Re: "Anticipatory" Tense
From: | Christophe Grandsire <christophe.grandsire@...> |
Date: | Wednesday, March 6, 2002, 7:41 |
En réponse à Raymond Brown <ray.brown@...>:
>
> This could clearly be developed, using a preposition meaning 'before',
> to
> produce a fully-fledged system of prospective tense forms.
>
Well, it took me a while to realise this (slow brains, I need to get more
sleep :(( ), but my language Astou, which I created when I was about 17 (thus
nearly 9 years ago, yep, my birthday's coming along soon :)) ) does have such a
tense form!
I'm currently writing a grammar of Astou using LaTeX, so I had to dig up my
notes on it. But I just realized today that its tense system features
this "prospective" or opposite of the perfect. In fact, the tense system of
Astou is pretty symmetrical. It has a present, a past, a future, a present
perfect (called "linked past") and this "prospective" (called "linked future").

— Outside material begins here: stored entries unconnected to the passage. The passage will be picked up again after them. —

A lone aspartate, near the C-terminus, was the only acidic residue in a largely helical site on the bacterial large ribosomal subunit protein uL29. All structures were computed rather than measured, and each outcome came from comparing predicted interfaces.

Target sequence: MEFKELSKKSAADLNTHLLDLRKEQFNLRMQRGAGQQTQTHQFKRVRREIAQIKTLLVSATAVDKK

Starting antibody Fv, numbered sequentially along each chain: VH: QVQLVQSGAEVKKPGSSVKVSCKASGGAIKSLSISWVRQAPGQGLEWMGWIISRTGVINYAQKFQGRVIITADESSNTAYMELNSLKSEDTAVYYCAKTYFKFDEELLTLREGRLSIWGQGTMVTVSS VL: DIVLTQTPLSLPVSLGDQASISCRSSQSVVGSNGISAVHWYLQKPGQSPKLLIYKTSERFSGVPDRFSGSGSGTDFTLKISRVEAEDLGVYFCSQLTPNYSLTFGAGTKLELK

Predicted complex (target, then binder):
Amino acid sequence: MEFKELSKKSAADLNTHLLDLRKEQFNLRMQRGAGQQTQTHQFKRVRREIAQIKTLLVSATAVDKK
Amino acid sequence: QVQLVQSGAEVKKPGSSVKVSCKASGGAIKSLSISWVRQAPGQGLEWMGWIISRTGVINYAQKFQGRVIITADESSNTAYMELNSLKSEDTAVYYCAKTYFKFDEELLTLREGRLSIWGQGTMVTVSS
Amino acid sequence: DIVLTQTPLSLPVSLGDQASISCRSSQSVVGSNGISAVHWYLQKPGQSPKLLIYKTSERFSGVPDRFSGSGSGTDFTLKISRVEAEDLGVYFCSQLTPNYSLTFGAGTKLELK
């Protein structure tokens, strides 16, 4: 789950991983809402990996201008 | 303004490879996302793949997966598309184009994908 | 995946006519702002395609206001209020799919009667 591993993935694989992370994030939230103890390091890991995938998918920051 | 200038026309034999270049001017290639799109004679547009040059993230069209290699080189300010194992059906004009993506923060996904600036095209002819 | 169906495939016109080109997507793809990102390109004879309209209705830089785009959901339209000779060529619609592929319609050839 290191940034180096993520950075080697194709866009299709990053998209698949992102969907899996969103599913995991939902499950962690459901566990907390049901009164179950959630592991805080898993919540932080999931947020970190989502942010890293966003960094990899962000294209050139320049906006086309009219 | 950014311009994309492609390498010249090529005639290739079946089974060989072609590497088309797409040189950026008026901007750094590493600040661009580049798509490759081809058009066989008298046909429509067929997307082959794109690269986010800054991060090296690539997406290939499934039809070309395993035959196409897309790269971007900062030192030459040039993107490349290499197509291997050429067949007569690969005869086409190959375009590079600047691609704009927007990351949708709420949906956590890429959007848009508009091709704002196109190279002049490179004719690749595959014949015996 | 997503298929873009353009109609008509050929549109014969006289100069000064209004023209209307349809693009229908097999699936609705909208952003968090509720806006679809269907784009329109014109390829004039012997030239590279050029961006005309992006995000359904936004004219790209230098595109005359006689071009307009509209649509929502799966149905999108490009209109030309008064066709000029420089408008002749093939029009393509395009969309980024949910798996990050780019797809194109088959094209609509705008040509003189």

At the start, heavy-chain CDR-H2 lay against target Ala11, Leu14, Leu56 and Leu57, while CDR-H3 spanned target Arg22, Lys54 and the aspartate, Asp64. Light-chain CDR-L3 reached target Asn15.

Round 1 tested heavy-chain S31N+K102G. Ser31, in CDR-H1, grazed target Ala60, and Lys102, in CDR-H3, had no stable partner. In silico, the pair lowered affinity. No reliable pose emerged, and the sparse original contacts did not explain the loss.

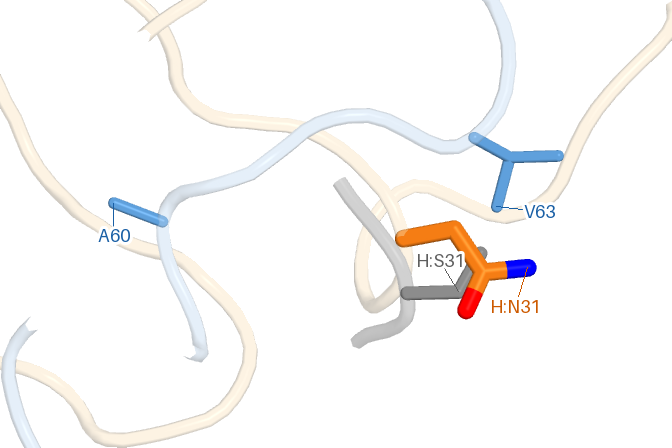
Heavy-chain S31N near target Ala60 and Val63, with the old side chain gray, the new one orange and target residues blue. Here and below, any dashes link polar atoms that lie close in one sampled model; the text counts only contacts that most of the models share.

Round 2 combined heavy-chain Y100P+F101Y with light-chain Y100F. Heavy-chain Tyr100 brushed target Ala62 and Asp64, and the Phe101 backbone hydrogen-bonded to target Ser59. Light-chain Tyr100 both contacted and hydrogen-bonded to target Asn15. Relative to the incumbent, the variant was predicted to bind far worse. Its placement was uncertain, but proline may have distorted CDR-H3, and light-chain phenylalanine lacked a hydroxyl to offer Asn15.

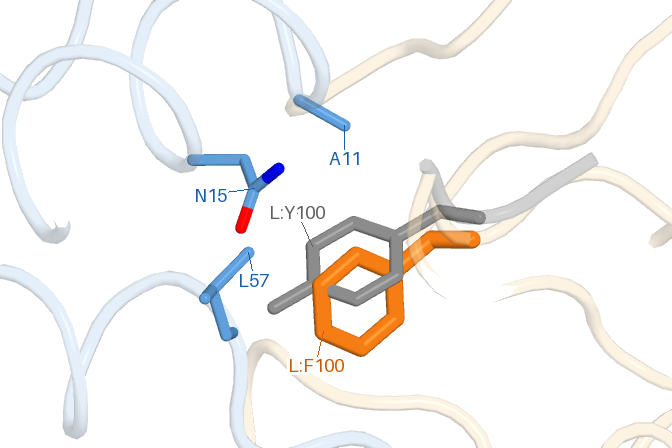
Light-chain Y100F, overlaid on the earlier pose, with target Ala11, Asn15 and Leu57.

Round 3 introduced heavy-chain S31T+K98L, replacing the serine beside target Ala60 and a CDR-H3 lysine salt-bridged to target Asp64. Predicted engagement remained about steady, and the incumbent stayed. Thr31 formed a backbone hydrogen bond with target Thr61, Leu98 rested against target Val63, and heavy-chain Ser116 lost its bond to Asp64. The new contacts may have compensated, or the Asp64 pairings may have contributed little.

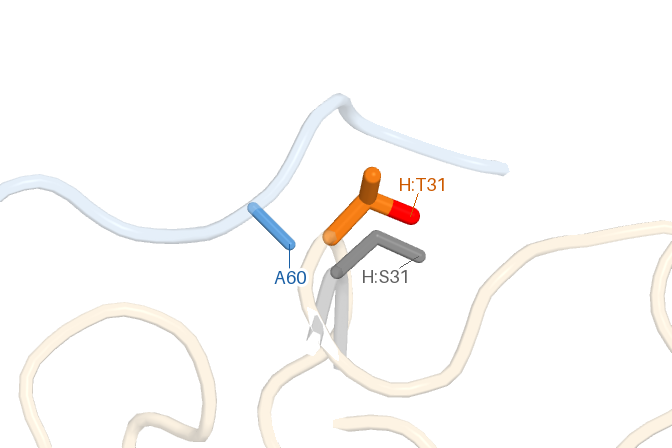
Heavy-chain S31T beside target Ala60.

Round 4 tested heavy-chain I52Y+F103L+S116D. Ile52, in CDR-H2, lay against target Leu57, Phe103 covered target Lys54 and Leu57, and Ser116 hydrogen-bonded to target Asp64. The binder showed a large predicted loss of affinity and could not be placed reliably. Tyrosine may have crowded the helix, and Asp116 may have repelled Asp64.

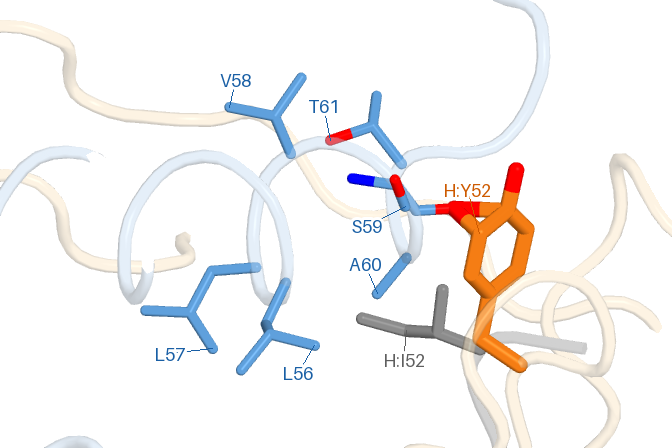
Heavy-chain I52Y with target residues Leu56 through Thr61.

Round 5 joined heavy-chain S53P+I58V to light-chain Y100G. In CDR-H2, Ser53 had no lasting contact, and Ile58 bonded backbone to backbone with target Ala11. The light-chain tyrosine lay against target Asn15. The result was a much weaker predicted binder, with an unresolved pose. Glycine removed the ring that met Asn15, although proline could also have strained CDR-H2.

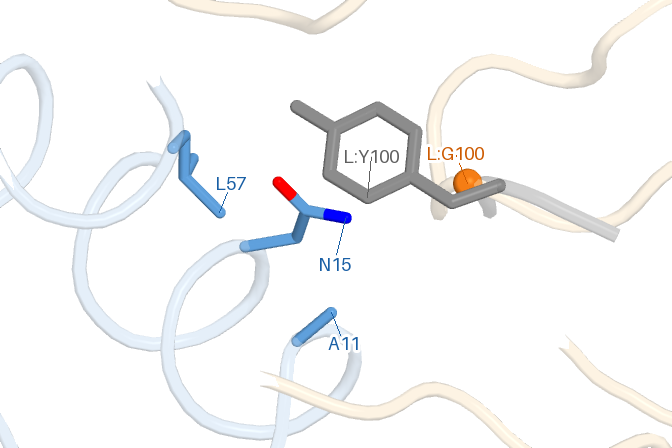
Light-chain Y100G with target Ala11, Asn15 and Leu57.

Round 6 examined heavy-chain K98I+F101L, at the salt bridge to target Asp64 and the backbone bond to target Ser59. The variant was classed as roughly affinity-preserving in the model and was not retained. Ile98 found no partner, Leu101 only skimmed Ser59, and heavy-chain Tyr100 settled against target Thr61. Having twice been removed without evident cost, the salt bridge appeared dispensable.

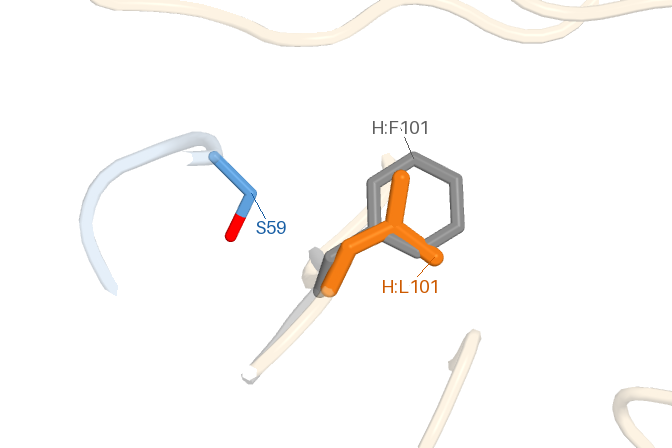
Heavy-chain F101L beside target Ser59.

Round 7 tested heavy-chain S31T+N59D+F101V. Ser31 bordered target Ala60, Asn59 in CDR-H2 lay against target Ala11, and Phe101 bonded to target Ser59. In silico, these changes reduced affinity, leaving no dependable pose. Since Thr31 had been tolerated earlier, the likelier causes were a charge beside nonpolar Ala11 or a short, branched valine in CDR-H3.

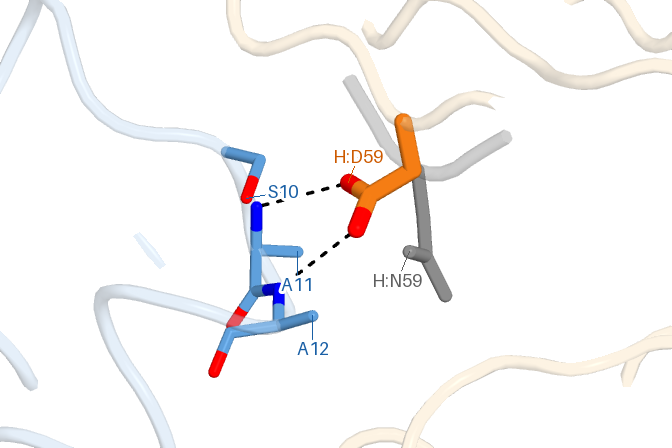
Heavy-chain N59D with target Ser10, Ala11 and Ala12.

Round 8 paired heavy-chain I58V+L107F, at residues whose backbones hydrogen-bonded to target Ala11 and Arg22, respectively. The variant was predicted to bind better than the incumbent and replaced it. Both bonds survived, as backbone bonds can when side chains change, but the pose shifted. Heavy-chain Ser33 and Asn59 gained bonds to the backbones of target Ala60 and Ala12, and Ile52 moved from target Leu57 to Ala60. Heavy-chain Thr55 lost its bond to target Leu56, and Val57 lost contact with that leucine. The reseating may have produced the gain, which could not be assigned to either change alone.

Since I've never written any text in it, I don't know exactly its use, but
since in my notes I defined it as the "opposite of the linked past", I cannot
see another use :)) .
The Astou verbal system is quite interesting in itself: an active voice opposed
to a middle voice (but no passive voice. This is for the "Classical Ancient
Language" feeling :)) ), two moods: discursive and narrative (the narrative is
used to tell stories, and is special for not having other forms than the third
person, which means that if you tell a story about yourself, you have to refer
to yourself in the third person. Nice philosophical implications :)) ), two
aspects: perfective and imperfective (or simple and continuous), those five
tenses (which get different names whether they are in narrative or discursive
mood, since in the narrative mood the "present" usually refers to a past
event :)) ) and a verb which gets in the active voice both subject and object
endings.
Hehe, my LaTeX installation allows me to make PS and PDF files, so when I'm
finished I can send to anyone interested such files :) .
Christophe.
http://rainbow.conlang.free.fr
Take your life as a movie: do not let anybody else play the leading role.